Extracted entries: Begin

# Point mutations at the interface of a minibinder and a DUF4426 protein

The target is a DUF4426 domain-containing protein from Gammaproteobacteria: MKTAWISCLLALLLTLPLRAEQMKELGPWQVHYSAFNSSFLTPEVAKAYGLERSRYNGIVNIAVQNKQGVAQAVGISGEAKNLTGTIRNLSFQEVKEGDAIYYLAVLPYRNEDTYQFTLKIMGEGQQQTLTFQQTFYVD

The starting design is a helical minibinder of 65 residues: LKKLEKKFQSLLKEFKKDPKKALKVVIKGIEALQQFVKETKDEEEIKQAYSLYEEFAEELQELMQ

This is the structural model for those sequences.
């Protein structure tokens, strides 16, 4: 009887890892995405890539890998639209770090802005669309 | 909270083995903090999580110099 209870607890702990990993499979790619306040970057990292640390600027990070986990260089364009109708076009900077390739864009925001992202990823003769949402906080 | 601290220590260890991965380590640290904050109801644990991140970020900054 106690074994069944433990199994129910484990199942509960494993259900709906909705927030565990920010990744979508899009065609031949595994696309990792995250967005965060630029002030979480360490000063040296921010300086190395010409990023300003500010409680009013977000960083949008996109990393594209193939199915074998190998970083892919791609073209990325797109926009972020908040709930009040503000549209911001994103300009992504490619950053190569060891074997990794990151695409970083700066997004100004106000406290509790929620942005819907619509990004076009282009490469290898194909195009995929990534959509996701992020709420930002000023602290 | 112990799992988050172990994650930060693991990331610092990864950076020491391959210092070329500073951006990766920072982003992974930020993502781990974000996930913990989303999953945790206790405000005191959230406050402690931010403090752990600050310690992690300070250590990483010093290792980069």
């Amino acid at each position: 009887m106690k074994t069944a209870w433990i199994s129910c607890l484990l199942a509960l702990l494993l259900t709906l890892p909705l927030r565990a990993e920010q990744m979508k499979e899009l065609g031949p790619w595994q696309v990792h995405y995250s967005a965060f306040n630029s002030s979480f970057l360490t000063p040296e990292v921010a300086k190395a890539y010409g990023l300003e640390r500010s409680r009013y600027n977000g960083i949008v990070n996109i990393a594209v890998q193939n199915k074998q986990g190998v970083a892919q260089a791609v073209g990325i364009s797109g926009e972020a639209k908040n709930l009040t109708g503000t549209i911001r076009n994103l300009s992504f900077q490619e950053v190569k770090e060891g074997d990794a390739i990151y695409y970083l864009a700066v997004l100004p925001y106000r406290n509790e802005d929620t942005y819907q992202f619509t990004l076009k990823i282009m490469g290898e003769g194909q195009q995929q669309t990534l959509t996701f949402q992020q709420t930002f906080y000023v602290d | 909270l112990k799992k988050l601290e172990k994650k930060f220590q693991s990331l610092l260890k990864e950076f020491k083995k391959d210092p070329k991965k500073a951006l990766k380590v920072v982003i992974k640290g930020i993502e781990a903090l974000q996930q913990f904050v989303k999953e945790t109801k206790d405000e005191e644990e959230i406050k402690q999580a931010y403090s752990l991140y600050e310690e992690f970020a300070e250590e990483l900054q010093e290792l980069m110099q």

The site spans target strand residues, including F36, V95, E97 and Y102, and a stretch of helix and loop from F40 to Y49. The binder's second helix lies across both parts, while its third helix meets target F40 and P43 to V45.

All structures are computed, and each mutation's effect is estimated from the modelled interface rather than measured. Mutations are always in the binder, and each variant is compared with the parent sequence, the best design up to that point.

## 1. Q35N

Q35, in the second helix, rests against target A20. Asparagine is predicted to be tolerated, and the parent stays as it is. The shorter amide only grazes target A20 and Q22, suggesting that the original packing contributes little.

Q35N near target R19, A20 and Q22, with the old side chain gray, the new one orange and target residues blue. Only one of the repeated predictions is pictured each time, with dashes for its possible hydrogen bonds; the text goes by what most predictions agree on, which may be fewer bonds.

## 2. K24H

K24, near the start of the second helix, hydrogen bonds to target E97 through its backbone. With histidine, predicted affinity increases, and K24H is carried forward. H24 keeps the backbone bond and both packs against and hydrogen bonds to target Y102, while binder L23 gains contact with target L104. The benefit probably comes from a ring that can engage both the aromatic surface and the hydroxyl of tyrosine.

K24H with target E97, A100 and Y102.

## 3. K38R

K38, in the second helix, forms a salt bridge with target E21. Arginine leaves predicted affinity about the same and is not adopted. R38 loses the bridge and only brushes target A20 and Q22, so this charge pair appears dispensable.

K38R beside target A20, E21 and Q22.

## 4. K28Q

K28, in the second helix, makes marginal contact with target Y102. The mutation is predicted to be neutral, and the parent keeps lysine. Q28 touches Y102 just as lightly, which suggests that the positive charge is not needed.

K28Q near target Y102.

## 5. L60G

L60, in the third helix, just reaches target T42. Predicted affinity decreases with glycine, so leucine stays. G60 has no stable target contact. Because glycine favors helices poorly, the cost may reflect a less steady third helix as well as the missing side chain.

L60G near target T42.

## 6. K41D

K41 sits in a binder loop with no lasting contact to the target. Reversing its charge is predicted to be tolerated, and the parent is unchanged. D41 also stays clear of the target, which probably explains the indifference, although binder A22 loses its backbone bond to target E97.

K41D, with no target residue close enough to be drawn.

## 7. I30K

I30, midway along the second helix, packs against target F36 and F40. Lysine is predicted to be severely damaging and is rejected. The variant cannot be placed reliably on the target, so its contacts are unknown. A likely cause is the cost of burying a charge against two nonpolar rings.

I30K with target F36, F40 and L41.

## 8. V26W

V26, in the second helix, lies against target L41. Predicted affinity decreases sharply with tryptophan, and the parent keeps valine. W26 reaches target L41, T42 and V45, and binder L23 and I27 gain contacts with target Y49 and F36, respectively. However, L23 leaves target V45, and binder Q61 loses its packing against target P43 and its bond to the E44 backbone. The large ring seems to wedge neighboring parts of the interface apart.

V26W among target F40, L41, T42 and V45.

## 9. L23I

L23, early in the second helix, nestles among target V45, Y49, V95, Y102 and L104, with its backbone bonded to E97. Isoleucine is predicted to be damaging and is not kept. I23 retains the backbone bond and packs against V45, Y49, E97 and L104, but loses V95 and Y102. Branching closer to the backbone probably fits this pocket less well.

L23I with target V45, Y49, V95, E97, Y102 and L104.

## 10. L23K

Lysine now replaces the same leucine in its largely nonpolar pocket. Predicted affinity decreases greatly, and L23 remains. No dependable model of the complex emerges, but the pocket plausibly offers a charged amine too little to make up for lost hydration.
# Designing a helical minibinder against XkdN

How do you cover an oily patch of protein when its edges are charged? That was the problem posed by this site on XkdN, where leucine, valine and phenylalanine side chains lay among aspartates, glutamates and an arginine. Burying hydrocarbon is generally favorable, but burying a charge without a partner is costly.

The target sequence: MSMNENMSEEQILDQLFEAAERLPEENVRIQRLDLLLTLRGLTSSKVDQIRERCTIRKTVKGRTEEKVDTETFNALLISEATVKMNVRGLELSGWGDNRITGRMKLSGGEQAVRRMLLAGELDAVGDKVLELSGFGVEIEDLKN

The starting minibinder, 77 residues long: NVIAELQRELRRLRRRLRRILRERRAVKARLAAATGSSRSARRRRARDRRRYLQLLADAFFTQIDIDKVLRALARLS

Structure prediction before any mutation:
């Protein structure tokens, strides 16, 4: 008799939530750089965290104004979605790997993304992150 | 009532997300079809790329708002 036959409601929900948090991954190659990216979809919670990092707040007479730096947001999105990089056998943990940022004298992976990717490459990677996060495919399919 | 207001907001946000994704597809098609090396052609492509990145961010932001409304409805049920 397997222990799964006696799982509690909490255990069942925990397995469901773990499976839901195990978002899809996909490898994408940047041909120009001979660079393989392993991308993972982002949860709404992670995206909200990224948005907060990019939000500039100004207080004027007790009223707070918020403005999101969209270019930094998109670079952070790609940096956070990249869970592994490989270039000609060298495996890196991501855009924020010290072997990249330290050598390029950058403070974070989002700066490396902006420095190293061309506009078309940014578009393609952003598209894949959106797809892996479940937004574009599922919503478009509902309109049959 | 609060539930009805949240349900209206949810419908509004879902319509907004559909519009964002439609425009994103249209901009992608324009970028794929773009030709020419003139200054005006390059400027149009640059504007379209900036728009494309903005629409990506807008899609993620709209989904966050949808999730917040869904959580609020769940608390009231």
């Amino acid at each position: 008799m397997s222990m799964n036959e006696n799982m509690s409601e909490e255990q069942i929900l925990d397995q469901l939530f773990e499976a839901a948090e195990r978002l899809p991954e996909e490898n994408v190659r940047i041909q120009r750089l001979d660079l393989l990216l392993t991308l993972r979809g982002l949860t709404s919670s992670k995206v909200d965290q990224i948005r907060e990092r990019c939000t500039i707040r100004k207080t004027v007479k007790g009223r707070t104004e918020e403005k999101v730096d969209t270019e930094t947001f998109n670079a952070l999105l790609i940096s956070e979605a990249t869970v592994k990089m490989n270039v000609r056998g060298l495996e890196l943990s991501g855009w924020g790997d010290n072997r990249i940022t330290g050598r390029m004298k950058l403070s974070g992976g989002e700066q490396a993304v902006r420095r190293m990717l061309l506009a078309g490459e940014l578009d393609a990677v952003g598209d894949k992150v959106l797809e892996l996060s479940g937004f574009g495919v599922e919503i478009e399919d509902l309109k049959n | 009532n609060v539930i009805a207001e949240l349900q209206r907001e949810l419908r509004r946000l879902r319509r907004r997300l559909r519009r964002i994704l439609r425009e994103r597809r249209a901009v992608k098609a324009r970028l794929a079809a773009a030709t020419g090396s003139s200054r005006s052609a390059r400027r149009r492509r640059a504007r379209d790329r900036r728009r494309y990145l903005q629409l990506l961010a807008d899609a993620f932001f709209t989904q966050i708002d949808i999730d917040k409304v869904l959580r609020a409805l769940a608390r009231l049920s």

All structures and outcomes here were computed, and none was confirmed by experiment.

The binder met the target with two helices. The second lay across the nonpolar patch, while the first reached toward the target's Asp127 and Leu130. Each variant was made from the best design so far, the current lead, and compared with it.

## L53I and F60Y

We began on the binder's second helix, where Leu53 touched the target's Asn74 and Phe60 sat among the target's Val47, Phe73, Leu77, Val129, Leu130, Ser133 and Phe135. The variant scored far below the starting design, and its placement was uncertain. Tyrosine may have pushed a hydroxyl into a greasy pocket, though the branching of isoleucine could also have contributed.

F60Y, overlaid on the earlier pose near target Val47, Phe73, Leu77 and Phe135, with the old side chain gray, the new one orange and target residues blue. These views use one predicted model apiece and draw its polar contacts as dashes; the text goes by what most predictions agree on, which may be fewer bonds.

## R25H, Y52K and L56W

Extracted entries: End

Instructions to follow: The expected output is the exact run of lines from the start of the entries through the line with "This is the", inclusive.

Response to this exercise:
# Point mutations at the interface of a minibinder and a DUF4426 protein

The target is a DUF4426 domain-containing protein from Gammaproteobacteria: MKTAWISCLLALLLTLPLRAEQMKELGPWQVHYSAFNSSFLTPEVAKAYGLERSRYNGIVNIAVQNKQGVAQAVGISGEAKNLTGTIRNLSFQEVKEGDAIYYLAVLPYRNEDTYQFTLKIMGEGQQQTLTFQQTFYVD

The starting design is a helical minibinder of 65 residues: LKKLEKKFQSLLKEFKKDPKKALKVVIKGIEALQQFVKETKDEEEIKQAYSLYEEFAEELQELMQ

This is the structural model for those sequences.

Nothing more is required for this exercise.